What you will do | Restate all the data word for word and omit the pictures.

Study material |
○ ○ ○ ○ ○

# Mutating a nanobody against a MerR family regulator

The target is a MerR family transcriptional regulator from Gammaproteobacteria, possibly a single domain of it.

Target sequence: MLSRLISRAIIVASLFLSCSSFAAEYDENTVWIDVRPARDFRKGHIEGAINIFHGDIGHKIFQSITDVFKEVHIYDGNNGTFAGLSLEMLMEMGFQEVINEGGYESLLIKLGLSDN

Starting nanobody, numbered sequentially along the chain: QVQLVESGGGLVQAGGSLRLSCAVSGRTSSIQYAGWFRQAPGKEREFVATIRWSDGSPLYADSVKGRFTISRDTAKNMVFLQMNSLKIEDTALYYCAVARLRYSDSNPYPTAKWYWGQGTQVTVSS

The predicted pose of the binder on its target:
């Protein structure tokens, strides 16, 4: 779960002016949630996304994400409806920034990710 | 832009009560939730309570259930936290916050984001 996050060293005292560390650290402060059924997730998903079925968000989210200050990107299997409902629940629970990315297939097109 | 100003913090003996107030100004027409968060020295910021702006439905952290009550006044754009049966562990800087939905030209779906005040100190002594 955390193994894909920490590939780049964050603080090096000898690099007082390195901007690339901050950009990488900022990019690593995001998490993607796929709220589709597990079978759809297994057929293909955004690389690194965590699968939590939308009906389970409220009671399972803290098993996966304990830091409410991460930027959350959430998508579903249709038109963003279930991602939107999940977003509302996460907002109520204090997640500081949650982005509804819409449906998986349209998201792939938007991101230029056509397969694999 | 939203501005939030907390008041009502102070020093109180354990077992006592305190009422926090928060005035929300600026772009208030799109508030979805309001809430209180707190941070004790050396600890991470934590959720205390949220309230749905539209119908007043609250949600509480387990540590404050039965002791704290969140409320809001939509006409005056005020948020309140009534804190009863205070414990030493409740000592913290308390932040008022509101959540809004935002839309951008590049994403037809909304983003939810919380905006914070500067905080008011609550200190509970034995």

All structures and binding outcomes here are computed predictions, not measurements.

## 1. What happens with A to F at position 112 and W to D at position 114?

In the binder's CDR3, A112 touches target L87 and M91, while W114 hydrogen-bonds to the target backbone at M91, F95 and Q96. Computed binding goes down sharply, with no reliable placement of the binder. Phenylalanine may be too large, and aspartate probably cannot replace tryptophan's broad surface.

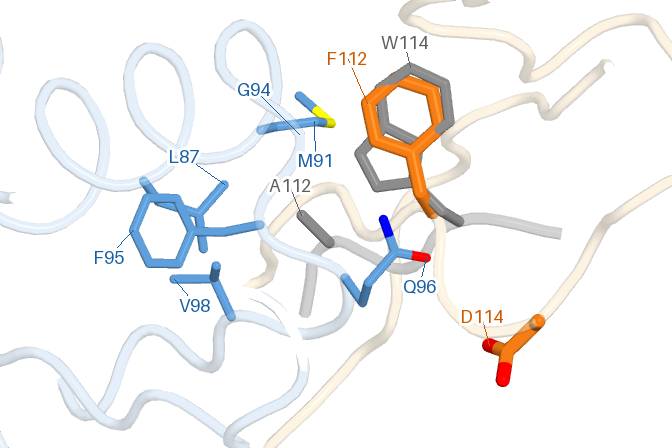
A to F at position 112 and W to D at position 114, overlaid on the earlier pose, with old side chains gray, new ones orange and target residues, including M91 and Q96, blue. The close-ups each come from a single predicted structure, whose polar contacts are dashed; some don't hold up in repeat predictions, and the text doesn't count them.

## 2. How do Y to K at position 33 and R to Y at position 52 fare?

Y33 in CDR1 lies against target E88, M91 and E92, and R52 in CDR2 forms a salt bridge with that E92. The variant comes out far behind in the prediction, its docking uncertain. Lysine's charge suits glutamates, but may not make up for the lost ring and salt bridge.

○ ○ ○ ○ ○

Your solution |
# Mutating a nanobody against a MerR family regulator

The target is a MerR family transcriptional regulator from Gammaproteobacteria, possibly a single domain of it.

Target sequence: MLSRLISRAIIVASLFLSCSSFAAEYDENTVWIDVRPARDFRKGHIEGAINIFHGDIGHKIFQSITDVFKEVHIYDGNNGTFAGLSLEMLMEMGFQEVINEGGYESLLIKLGLSDN

Starting nanobody, numbered sequentially along the chain: QVQLVESGGGLVQAGGSLRLSCAVSGRTSSIQYAGWFRQAPGKEREFVATIRWSDGSPLYADSVKGRFTISRDTAKNMVFLQMNSLKIEDTALYYCAVARLRYSDSNPYPTAKWYWGQGTQVTVSS

The predicted pose of the binder on its target:
């Protein structure tokens, strides 16, 4: 779960002016949630996304994400409806920034990710 | 832009009560939730309570259930936290916050984001 996050060293005292560390650290402060059924997730998903079925968000989210200050990107299997409902629940629970990315297939097109 | 100003913090003996107030100004027409968060020295910021702006439905952290009550006044754009049966562990800087939905030209779906005040100190002594 955390193994894909920490590939780049964050603080090096000898690099007082390195901007690339901050950009990488900022990019690593995001998490993607796929709220589709597990079978759809297994057929293909955004690389690194965590699968939590939308009906389970409220009671399972803290098993996966304990830091409410991460930027959350959430998508579903249709038109963003279930991602939107999940977003509302996460907002109520204090997640500081949650982005509804819409449906998986349209998201792939938007991101230029056509397969694999 | 939203501005939030907390008041009502102070020093109180354990077992006592305190009422926090928060005035929300600026772009208030799109508030979805309001809430209180707190941070004790050396600890991470934590959720205390949220309230749905539209119908007043609250949600509480387990540590404050039965002791704290969140409320809001939509006409005056005020948020309140009534804190009863205070414990030493409740000592913290308390932040008022509101959540809004935002839309951008590049994403037809909304983003939810919380905006914070500067905080008011609550200190509970034995």

All structures and binding outcomes here are computed predictions, not measurements.

## 1. What happens with A to F at position 112 and W to D at position 114?

In the binder's CDR3, A112 touches target L87 and M91, while W114 hydrogen-bonds to the target backbone at M91, F95 and Q96. Computed binding goes down sharply, with no reliable placement of the binder. Phenylalanine may be too large, and aspartate probably cannot replace tryptophan's broad surface.

A to F at position 112 and W to D at position 114, overlaid on the earlier pose, with old side chains gray, new ones orange and target residues, including M91 and Q96, blue. The close-ups each come from a single predicted structure, whose polar contacts are dashed; some don't hold up in repeat predictions, and the text doesn't count them.

## 2. How do Y to K at position 33 and R to Y at position 52 fare?

Y33 in CDR1 lies against target E88, M91 and E92, and R52 in CDR2 forms a salt bridge with that E92. The variant comes out far behind in the prediction, its docking uncertain. Lysine's charge suits glutamates, but may not make up for the lost ring and salt bridge.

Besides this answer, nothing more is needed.